* **Instructions to follow**
Lines of the listing that contain "MQNVNFFKKQGGRWFSQRTTHYLKTGGSKAGKSDLEITYFDENDDTVVRLCGEAHWPAADAVGGLRIVQKSTIIGGKTRNQSTLLVAIATDDKSGKLLSQPEGQPISQLSQYRFENDVLTITTDANGLRAEERWWFITDKLRMRTHVLSDKEGQTMASFCSEIRLGDVSA" need to be copied.

*** Opening Records provided ***

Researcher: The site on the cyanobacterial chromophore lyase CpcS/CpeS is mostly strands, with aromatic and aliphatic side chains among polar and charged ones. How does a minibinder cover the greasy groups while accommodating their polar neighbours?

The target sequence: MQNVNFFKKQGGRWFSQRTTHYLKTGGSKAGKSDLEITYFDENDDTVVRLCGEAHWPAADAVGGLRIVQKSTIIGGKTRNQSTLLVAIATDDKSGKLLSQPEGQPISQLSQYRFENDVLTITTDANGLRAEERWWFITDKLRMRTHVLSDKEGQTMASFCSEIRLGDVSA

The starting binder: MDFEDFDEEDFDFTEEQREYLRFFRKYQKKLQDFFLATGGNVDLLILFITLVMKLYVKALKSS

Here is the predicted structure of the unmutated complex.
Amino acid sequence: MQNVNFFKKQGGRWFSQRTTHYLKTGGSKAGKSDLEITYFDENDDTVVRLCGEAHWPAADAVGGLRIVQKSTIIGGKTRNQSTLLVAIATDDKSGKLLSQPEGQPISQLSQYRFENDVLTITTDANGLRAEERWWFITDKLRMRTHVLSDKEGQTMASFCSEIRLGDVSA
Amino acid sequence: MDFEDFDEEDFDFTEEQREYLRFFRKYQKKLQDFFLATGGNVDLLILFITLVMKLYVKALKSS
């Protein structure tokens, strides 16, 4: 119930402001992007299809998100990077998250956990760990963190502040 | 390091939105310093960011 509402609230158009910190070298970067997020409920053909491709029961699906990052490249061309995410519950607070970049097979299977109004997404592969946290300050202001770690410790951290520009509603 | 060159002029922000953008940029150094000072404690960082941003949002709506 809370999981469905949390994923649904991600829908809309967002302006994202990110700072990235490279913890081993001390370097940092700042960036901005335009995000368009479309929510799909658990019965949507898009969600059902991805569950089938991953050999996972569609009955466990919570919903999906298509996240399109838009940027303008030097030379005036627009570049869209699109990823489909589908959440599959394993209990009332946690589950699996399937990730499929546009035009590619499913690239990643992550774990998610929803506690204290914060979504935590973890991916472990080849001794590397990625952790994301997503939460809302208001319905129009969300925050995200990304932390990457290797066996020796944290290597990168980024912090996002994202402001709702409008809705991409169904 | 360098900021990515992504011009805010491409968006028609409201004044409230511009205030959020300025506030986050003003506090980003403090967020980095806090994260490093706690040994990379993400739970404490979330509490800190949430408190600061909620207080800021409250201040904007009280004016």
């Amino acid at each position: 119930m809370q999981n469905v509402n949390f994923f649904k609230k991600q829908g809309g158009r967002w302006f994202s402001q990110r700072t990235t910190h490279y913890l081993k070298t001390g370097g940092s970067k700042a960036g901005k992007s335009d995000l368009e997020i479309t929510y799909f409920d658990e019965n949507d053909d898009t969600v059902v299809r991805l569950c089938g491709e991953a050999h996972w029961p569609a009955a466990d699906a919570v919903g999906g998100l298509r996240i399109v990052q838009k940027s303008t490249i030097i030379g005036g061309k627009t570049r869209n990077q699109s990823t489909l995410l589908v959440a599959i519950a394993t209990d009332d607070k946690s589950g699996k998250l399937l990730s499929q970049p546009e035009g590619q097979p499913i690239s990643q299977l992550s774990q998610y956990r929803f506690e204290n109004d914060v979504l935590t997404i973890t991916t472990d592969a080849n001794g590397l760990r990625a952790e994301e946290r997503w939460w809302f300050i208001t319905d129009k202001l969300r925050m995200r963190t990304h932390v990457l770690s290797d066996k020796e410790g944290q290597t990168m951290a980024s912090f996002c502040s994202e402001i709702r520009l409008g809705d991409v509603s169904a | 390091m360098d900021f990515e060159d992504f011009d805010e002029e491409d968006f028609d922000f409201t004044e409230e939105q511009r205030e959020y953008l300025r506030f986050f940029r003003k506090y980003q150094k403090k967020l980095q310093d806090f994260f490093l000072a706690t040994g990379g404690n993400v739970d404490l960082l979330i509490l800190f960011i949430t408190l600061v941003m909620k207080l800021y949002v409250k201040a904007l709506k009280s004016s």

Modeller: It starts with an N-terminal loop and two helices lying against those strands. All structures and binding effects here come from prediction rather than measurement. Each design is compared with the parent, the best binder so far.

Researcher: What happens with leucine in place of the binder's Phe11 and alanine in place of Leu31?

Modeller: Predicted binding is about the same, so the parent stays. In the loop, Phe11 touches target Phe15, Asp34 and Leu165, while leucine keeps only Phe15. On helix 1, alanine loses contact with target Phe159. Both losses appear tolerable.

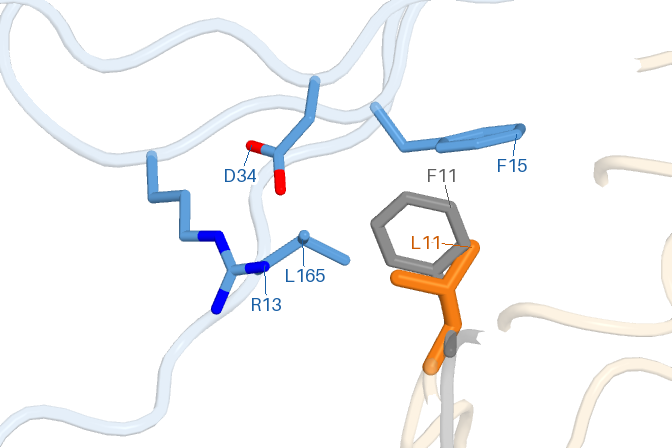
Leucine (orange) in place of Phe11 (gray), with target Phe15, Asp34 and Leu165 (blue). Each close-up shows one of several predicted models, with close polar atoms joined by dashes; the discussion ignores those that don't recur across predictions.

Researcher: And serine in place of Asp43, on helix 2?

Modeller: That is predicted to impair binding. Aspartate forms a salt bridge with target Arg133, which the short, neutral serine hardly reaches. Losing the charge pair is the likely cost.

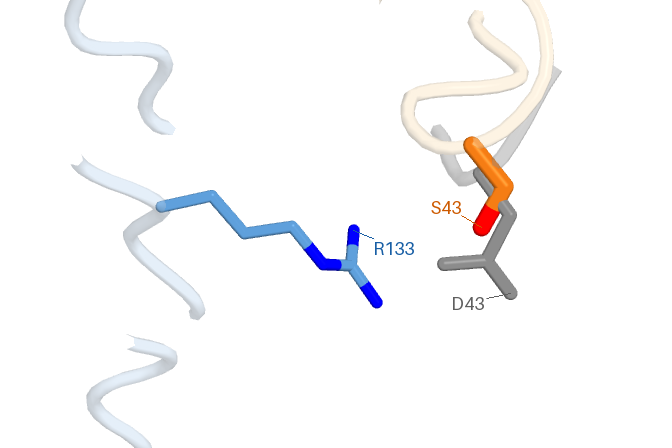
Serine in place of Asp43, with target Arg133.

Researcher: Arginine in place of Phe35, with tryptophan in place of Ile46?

*** Closing Records provided ***

* **Output of the task**
The target sequence: MQNVNFFKKQGGRWFSQRTTHYLKTGGSKAGKSDLEITYFDENDDTVVRLCGEAHWPAADAVGGLRIVQKSTIIGGKTRNQSTLLVAIATDDKSGKLLSQPEGQPISQLSQYRFENDVLTITTDANGLRAEERWWFITDKLRMRTHVLSDKEGQTMASFCSEIRLGDVSA
Amino acid sequence: MQNVNFFKKQGGRWFSQRTTHYLKTGGSKAGKSDLEITYFDENDDTVVRLCGEAHWPAADAVGGLRIVQKSTIIGGKTRNQSTLLVAIATDDKSGKLLSQPEGQPISQLSQYRFENDVLTITTDANGLRAEERWWFITDKLRMRTHVLSDKEGQTMASFCSEIRLGDVSA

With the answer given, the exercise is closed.